Progressive Overload is the principle of increasing the demands on the musculoskeletal system to gain size, strength, and endurance, by continually making those muscles adapt to new forces of resistance applied against them.
That makes sense, right? For a muscle to grow, strength to be gained, or for performance to increase the body must be adapt to a tension that is beyond what it has previously experienced. Like, if you curl 20’s your entire life, your biceps aren’t going to budge. We know this – it’s called the “plateau.” But if you jump from the 20’s to 25’s to 30’s you’re gonna see some gains.
Humans are stubborn as fahk, and we’re not going to change unless we’re forced to change. Muscle grows in response to a stimulus, but for further gains, you need to continue making greater demands on it.
With high demand, comes great change…change in the form or more muscle, more strength, less fat, better performance, and quicker recovery.
How do you Achieve Progressive Overload?
Didn’t I just say that? I did – you achieve progressive overload by lifting heavier…but that’s easier said than done. And if we were able to lift more every time we worked out, pretty soon we’d be benching 10,000lbs, and squatting over 50k.
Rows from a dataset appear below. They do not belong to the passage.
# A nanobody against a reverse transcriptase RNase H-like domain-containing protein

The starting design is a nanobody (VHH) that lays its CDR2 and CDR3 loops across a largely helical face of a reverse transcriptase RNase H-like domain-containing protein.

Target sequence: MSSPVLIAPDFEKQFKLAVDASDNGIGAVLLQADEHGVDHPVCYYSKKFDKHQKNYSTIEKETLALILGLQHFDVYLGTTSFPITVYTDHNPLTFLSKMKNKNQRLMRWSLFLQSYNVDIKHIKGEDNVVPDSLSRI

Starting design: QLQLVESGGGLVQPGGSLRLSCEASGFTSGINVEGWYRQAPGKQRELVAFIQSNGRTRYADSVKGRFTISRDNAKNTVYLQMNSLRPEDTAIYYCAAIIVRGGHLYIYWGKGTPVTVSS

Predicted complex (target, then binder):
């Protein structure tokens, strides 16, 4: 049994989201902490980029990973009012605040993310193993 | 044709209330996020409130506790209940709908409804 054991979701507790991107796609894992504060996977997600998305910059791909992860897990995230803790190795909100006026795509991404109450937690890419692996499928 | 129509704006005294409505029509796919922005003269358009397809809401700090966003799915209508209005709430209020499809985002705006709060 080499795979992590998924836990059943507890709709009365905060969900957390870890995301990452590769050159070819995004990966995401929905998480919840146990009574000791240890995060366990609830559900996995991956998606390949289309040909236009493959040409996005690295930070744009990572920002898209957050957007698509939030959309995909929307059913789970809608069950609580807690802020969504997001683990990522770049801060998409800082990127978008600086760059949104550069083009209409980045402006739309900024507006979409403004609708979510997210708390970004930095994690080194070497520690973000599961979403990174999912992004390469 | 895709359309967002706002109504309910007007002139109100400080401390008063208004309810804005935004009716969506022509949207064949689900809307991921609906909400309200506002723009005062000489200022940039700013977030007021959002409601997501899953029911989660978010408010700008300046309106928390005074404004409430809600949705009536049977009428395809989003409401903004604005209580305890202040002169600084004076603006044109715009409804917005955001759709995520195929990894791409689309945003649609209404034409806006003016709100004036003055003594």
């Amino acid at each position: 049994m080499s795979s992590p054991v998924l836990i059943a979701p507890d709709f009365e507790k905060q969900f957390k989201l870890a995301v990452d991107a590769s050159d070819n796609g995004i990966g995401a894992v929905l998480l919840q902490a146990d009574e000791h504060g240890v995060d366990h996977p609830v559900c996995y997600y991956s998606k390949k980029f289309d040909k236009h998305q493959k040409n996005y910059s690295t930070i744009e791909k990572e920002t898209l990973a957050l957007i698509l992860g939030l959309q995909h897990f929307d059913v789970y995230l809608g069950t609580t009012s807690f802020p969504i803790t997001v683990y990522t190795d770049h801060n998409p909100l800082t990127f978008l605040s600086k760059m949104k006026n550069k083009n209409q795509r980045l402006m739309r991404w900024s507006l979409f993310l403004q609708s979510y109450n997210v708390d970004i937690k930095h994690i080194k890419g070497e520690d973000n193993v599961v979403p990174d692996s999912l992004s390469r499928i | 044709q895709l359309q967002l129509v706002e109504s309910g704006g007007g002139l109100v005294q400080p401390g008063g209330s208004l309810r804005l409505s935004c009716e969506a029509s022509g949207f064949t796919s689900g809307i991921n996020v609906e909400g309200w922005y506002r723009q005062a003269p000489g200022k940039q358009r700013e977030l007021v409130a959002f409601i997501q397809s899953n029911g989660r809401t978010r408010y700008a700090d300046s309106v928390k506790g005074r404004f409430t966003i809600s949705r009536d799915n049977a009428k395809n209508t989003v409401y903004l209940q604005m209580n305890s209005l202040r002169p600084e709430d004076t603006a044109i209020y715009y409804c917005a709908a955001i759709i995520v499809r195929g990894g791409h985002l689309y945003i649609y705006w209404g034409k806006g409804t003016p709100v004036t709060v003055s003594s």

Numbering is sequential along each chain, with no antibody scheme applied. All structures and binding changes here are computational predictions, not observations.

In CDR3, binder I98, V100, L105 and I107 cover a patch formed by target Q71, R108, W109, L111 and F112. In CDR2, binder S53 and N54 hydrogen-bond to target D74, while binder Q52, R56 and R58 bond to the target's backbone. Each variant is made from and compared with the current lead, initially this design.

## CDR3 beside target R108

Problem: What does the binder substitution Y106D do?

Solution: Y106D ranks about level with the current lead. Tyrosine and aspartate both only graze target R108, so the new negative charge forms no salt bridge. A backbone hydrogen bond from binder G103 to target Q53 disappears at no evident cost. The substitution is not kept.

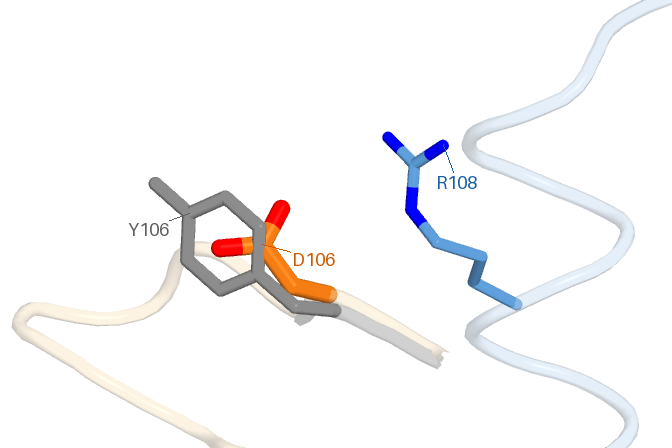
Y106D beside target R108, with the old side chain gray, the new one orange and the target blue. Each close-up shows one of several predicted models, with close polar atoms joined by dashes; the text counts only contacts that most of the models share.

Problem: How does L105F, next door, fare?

That’s not exactly how it comes to life, is it?!
There’s more to overload than load itself! Here are ways you can increase your gains:
- Increasing weight
- Partially increasing load – increase load for a set
- Maintaining load, but increasing range of motion
- Maintaining load, but increasing volume
- Maintaining load, but working out more frequently
- Maintaining load, but increasing precision
- Decreasing rest time
- Doing more work in the same amount of time (density)
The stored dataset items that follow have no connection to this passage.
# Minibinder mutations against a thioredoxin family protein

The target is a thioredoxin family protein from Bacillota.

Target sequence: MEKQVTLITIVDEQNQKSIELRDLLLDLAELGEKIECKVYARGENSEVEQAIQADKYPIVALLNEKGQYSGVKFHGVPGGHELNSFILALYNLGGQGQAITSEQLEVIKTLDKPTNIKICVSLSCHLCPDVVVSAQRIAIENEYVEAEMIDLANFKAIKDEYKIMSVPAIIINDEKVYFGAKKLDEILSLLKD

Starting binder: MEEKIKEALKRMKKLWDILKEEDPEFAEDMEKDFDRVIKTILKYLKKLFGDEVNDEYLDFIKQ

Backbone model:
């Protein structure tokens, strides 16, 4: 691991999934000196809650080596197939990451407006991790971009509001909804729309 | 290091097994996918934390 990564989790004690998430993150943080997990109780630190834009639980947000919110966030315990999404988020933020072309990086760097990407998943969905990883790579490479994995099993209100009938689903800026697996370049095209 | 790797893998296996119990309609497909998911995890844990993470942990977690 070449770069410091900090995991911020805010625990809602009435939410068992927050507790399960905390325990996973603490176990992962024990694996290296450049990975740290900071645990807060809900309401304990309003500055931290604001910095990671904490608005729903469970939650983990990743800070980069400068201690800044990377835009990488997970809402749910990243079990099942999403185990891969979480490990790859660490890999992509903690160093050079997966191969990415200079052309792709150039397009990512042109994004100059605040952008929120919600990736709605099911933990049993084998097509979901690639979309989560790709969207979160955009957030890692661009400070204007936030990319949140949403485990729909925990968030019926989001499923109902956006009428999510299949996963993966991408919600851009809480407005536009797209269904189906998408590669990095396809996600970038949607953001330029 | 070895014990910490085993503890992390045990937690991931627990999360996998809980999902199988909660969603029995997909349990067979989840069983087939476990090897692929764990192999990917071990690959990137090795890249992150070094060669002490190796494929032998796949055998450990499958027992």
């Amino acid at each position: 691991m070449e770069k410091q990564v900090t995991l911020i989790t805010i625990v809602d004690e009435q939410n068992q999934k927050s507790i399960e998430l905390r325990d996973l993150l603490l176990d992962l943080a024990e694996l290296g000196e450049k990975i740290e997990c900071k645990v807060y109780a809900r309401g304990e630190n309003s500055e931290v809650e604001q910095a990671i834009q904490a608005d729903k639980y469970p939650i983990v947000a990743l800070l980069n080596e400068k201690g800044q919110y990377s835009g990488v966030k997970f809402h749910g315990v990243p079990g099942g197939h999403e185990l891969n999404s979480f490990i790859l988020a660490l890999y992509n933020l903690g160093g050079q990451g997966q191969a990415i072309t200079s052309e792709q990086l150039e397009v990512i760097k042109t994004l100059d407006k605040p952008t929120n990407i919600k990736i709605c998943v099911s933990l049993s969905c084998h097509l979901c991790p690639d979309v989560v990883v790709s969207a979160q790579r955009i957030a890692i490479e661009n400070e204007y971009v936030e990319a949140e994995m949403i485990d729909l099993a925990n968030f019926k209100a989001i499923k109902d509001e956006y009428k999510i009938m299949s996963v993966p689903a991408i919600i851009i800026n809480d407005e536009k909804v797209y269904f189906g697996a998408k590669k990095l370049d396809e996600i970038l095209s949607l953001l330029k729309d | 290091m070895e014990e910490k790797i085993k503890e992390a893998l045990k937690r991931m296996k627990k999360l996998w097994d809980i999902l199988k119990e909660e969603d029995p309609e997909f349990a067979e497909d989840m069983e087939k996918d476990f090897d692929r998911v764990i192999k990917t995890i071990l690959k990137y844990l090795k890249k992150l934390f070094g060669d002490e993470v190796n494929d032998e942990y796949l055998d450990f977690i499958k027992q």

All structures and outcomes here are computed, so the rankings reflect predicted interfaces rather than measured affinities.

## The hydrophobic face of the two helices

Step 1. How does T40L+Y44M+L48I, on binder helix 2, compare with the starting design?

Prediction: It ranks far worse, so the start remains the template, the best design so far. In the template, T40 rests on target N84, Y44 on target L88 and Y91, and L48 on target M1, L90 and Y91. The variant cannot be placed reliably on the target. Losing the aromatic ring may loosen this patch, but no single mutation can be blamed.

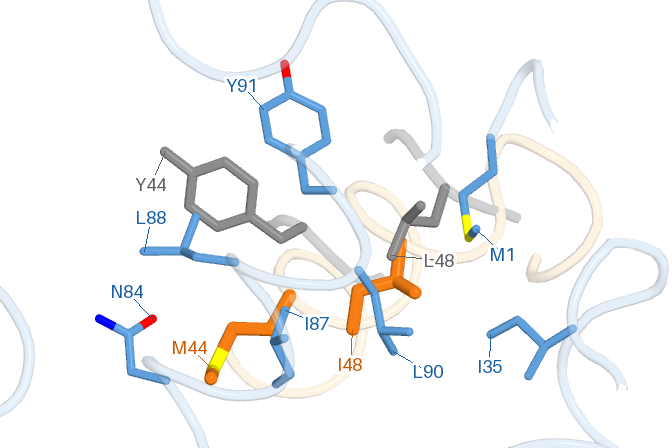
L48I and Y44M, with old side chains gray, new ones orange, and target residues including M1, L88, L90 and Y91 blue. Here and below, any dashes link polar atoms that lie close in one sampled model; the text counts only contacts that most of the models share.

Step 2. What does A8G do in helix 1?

- Doing the same work in less amount of time (density)
- Exploring phases of rep, and set combinations
- Forced reps
- Negative/concentric reps
- Drop sets
- Static holds or isolations
- Rest-pause sets
- Partial reps
- Post-exhaustion reps
When to Implement Your Progressive Overload?
The best practice I set for myself, and recommend to others – if you can do 20 reps without reaching exhaustion or failure, it is DEFINITELY time to increase the load. To be more specific, I usually use the below as my guide.
If your set cause for three sets of 12 reps your flow should resemble:
- Set one: Completion with effort
- Set two: 60% completion with effort, 40% completion with struggle
- Set three: 40% completion with effort, 60% completion with struggle
How you progress is ultimately up to you. If you’re new to lifting, you’ll be able to advance more quickly than someone who has been lifting for years. If you start too light, you’ll progress quicker than someone who started with a more challenging weight.
An eight-week program may look like this:
- Week One: DELOAD to get to know your set. I’d prefer to go too light than going too heavy and risk injury or be debilitatingly sore for days on end.
- Week Two: Increase load
- Week Three: Maintain, and focus on form
- Week Four: Maintain, and decrease rest
- Week Five: Progress – if you’re able
- Week Six: Maintain, and focus on form
- Week Seven: Progress – if you’re able
- Week Eight: Progress – if you’re able
If you’re in a group exercise-type setting, it can be harder to navigate your load because your workouts aren’t the same. In this case, the mind/muscle connection, or focus on form is CRUCIAL. Introduce your own isolations, static holds, tempos or in-rep cadence if you’re not ready to jump from the 10’s to the 12’s. You’ll get there in no time.
There isn’t a right or wrong way to execute an overload – the detail of execution isn’t as important as the concept itself. In order to grow, change, and reach your goals, you have to continue to challenge yourself and that can come in MANY forms.